En relation avec le départ prématuré du Professeur Konrad Morgan, nous avions posé une série de douze questions au président du Conseil d’administration de l’Université, le Professeur Jugessur, pro-chancelier, pour éclairer la population sur les vraies raisons de ce départ. Sur les douze questions, il a répondu seulement à la première question, qu’il n’y avait pas de candidat mauricien à la hauteur du poste, deux ans de cela. Il esquive les autres questions, sauf deux mais dont les réponses comportent des lacunes : un score peu flatteur, que nous allons corriger dans cette lettre.
Voyons en face, donc, la vérité que M. Jugessur esquive et pour laquelle nous avons suffisamment de documents officiels pour le prouver.
Prof Morgan fut mandaté par le Conseil pour travailler sur un plan de réforme.
Prof Morgan avait déjà produit un document de 150 pages sur les faiblesses de l’Université après avoir rencontré tous les employés de l’institution. Ce document est à la base de départ du plan de réforme subséquent.
Vous aviez vous-même présidé le sous-comité pour étudier et finaliser le plan de réforme. Le plan final, approuvé à l’unanimité par votre sous-comité, fut présenté au conseil le 26 août. Les recommandations du sous-comité furent également approuvées par le Conseil.
Le plan fut également présenté au Sénat, malgré votre intervention pour retarder cette consultation, qui exprima ses points de vue. Il n’y avait aucune objection d’une quelconque nature académique de la part du Sénat et le plan fut donc ratifié par le Conseil le 3 octobre 2011. Le Conseil décida de référer le plan à un task force indépendent, présidé par M. Dan Bundhoo, pour préparer sa mise à exécution.
Concernant vos commentaires sur le task force, nous vous référons à l’interview de M. Dan Bundhoo (le Défi Quotidien du mardi 24 janvier) qui dément carrément ce que vous avancez. De plus, le travail effectué par le task force va dans le même sens que le plan approuvé par le Conseil et qui aurait dû, donc, être implémenté le 22 décembre 2011.
On connaît la suite des événements…
Vous prétendez n’avoir jamais dit à qui que ce soit qu’on ne peut aller de l’avant avec le plan. Nous vous référons, encore une fois, à votre propre déclaration au Mauricien du vendredi 13 janvier. Serait-ce donc le journal Le Mauricien qui aurait menti?

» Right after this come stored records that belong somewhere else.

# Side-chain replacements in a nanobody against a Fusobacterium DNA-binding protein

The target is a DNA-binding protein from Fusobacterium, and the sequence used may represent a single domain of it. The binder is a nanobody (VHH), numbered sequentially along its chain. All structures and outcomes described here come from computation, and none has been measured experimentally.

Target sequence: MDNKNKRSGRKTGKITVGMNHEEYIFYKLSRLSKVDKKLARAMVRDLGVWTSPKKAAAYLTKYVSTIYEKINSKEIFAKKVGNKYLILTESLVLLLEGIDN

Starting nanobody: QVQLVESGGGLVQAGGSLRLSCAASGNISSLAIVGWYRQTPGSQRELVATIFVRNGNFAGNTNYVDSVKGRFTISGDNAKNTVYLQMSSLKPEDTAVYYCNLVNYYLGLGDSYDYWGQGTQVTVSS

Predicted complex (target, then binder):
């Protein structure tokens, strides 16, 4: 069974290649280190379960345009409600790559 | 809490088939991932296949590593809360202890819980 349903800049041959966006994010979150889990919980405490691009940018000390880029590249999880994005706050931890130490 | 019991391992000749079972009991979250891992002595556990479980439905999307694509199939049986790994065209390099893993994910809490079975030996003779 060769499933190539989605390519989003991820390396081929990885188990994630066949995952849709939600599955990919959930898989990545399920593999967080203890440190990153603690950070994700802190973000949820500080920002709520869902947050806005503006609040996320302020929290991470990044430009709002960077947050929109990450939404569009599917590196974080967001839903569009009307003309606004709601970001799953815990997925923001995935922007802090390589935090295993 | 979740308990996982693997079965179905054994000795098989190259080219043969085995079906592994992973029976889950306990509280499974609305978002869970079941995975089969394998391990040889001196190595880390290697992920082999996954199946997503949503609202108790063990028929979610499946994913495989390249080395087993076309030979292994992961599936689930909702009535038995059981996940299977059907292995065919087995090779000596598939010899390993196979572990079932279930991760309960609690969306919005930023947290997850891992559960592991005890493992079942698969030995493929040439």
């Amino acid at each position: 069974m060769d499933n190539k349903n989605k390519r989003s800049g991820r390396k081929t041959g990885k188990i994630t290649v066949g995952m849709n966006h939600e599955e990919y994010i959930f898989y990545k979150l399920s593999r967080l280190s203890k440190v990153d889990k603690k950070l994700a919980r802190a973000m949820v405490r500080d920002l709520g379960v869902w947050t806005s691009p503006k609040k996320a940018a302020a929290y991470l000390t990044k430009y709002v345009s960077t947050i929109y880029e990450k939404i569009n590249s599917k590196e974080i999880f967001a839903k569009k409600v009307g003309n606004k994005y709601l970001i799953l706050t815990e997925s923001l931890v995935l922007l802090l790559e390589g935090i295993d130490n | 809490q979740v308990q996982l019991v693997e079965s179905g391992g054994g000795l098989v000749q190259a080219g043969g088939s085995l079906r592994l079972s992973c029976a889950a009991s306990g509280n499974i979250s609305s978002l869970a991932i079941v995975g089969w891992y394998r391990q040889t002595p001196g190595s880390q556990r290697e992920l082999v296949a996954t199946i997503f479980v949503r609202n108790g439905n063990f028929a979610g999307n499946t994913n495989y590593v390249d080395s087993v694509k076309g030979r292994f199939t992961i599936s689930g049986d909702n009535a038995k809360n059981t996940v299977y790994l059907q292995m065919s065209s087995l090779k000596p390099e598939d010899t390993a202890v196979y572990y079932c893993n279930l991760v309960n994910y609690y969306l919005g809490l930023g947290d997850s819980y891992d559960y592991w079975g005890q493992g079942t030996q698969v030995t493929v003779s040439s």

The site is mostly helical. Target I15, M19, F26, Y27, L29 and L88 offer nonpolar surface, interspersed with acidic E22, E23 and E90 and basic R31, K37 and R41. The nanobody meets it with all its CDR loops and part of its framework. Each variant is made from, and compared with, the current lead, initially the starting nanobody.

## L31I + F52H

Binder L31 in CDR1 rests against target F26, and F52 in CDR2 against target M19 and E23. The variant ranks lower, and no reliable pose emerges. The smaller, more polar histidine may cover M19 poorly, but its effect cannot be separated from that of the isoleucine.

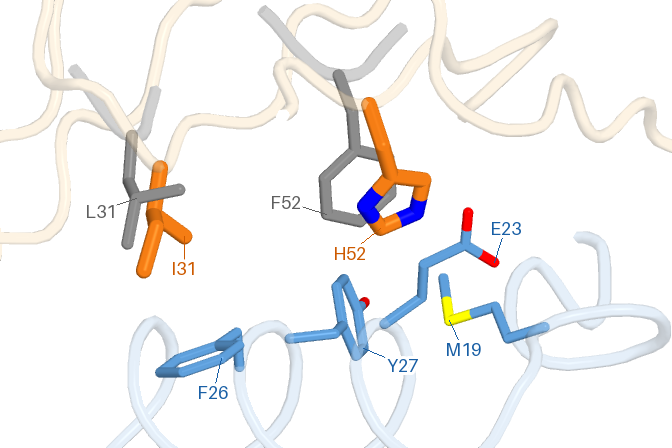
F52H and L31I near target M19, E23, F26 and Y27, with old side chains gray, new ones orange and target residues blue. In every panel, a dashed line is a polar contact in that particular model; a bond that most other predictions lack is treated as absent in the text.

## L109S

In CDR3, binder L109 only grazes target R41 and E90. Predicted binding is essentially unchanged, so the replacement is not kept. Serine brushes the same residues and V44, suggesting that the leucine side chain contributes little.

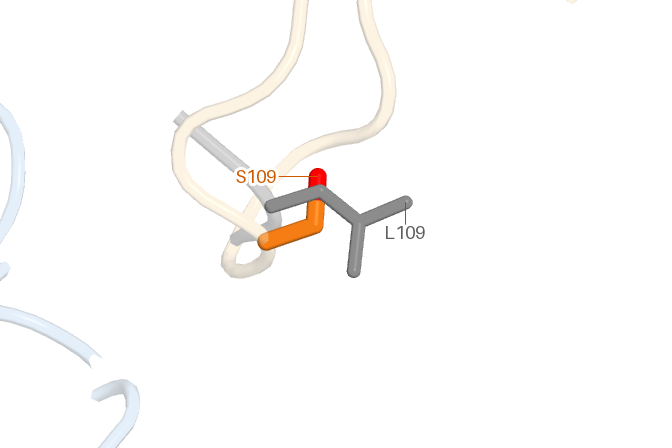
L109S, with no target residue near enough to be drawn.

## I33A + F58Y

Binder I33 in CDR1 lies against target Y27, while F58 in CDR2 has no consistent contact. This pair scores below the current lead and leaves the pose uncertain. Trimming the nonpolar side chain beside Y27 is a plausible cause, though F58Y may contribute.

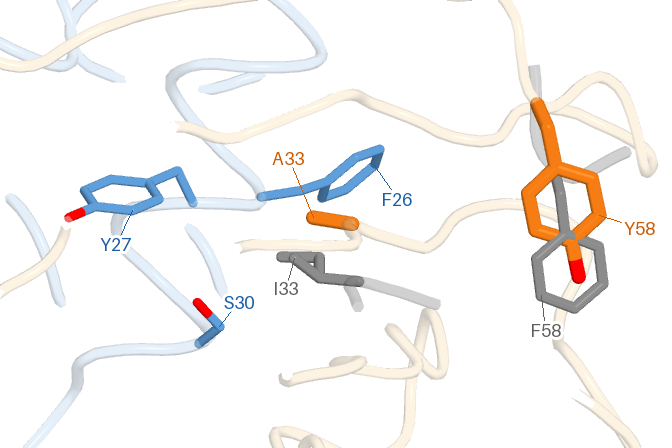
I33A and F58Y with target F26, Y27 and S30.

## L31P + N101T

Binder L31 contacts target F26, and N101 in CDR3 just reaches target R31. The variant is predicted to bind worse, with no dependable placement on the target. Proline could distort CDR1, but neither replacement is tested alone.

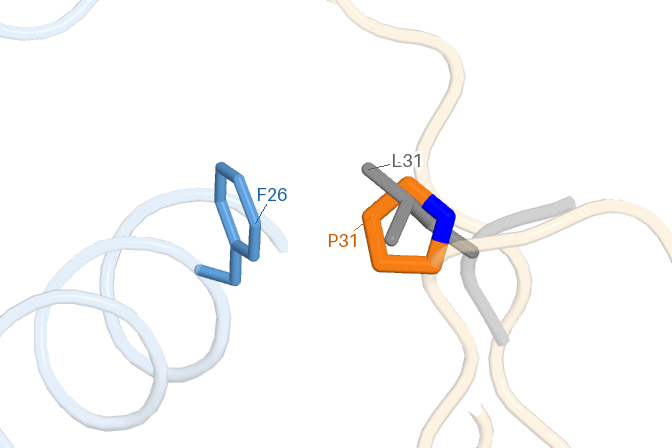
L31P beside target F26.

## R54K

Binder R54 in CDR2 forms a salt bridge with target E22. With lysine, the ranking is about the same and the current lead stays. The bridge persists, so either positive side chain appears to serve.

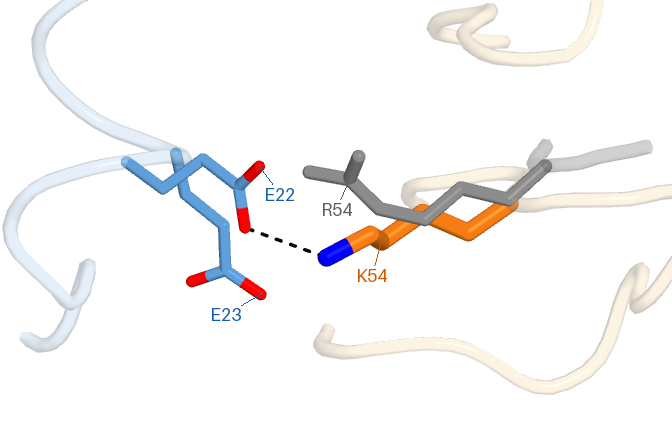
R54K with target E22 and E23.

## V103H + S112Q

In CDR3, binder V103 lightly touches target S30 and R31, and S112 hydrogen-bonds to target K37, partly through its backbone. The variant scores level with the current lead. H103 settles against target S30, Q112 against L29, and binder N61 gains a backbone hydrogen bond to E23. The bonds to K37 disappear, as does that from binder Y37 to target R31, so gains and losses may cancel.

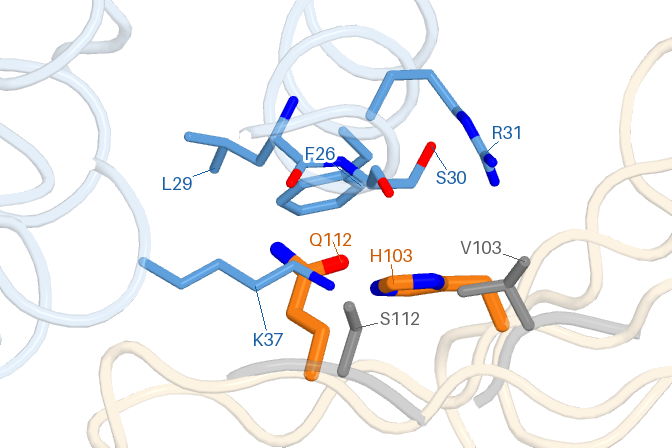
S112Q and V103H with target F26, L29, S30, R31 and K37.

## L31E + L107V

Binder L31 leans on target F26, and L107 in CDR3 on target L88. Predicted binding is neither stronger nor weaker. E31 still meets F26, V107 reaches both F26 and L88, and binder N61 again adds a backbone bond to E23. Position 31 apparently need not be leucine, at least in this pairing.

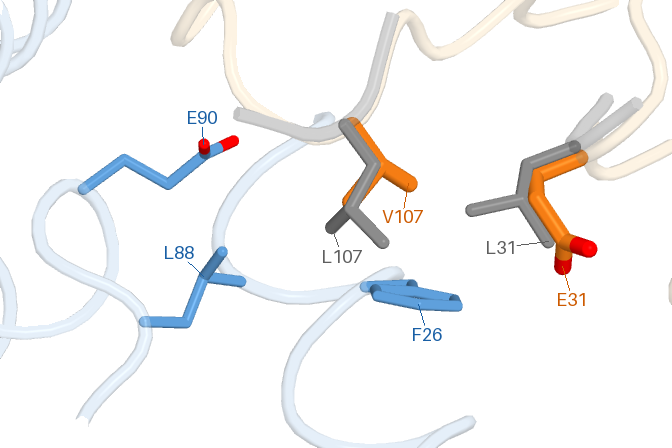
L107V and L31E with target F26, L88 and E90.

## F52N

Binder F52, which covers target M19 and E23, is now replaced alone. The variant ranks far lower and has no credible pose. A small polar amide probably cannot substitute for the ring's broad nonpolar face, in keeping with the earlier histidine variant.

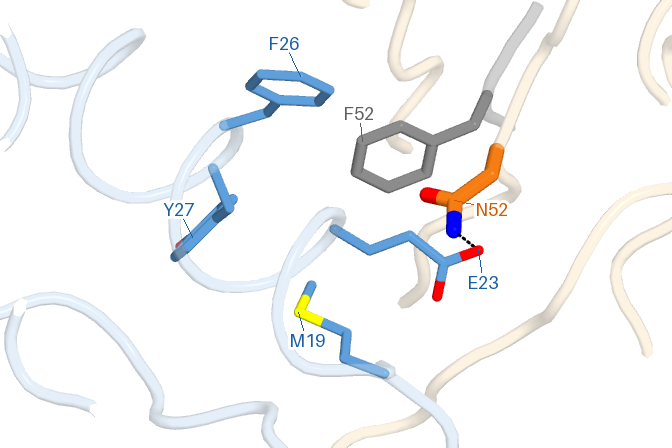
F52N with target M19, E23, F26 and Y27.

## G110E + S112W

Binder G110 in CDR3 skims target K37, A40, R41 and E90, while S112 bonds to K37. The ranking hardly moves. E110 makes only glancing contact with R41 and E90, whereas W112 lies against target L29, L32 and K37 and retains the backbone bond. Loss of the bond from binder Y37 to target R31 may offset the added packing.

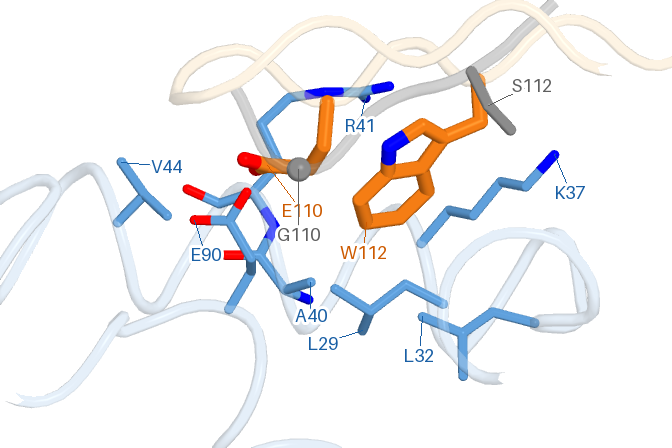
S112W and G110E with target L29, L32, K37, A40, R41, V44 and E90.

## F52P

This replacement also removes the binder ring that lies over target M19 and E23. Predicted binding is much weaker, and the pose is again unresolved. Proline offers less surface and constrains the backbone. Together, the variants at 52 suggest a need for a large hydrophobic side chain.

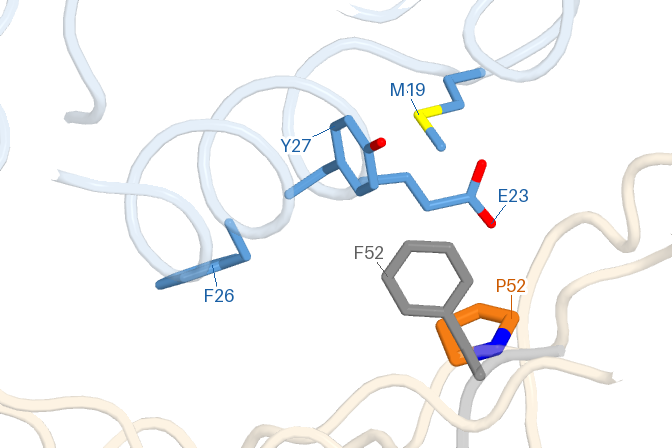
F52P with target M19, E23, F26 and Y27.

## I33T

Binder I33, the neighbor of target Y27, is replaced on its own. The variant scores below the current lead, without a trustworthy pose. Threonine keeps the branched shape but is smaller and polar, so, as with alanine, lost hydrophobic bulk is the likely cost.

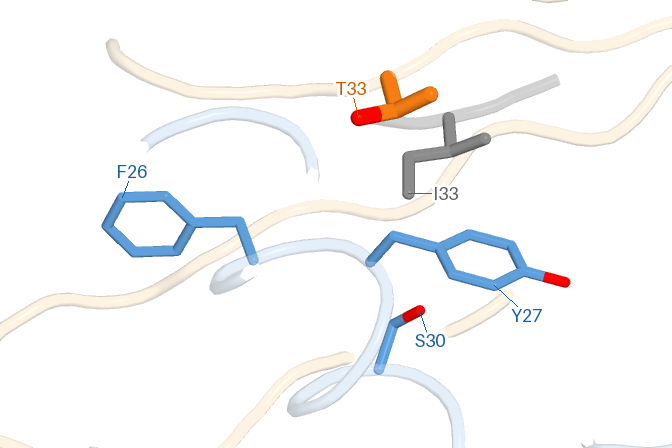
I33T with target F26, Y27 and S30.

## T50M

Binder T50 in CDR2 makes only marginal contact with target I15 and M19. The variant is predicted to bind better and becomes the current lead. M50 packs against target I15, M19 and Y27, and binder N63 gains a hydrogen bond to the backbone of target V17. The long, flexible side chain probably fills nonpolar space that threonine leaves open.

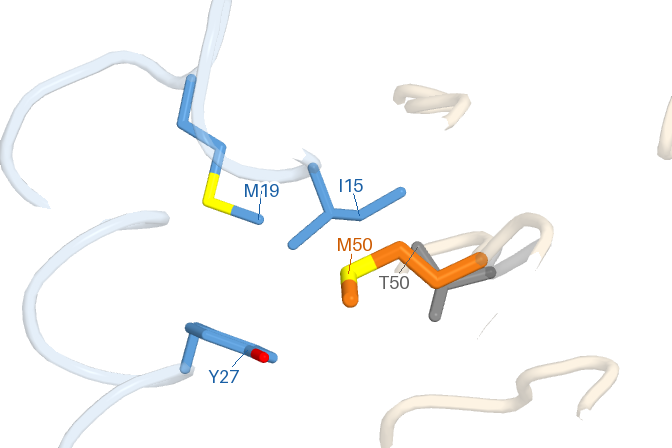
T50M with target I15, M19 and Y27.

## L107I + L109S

Concernant la requête du ministère pour avoir un observateur sur le Conseil, c’est bien vous, en tant que président du Conseil, qui avez décidé de considérer cette demande en l’incluant sur l’agenda du Conseil (réunion du Conseil de mars 2011). Vous ne pouvez pas maintenant nier les faits ni esquiver vos responsabilités. D’ailleurs, c’était le même scénario pour considérer la requête du ministre d’avoir les numéros de téléphone des chefs des départements pour organiser des réunions de travail avec lui (réunion du Conseil de septembre 2011). Heureusement pour l’Université, les membres du Conseil, soucieux de préserver l’autonomie de l’Université, ont eu le courage et la sagesse de rejeter ces tentatives malsaines.
L’Universite est une institution académique, donc, le plus important au coeur du processus sont les étudiants et les académiciens. Les autres ne sont que des instruments de support, certes importants – mais des accessoires néanmoins qui ne peuvent pas dicter leurs petites ambitions aux autres.
Que ça n’en deplaise à M. Jugessur, nous continuerons à combattre pour la défense et l’intérêt de nos institutions, tâche pronée par le Premier ministre lui-même.  
En lisant les informations dans la presse ces derniers temps, l’île Maurice regrette le départ prématuré et douloureux du Professeur Morgan. Le pays constate également que vous, M. Jugessur, n’avez pas été à la hauteur de vos responsabilités et que vous avez laissé tomber votre vice-chancelier. Votre présence à la tête de l’institution porte désormais atteinte à l’honneur et à la réputation de notre auguste Université.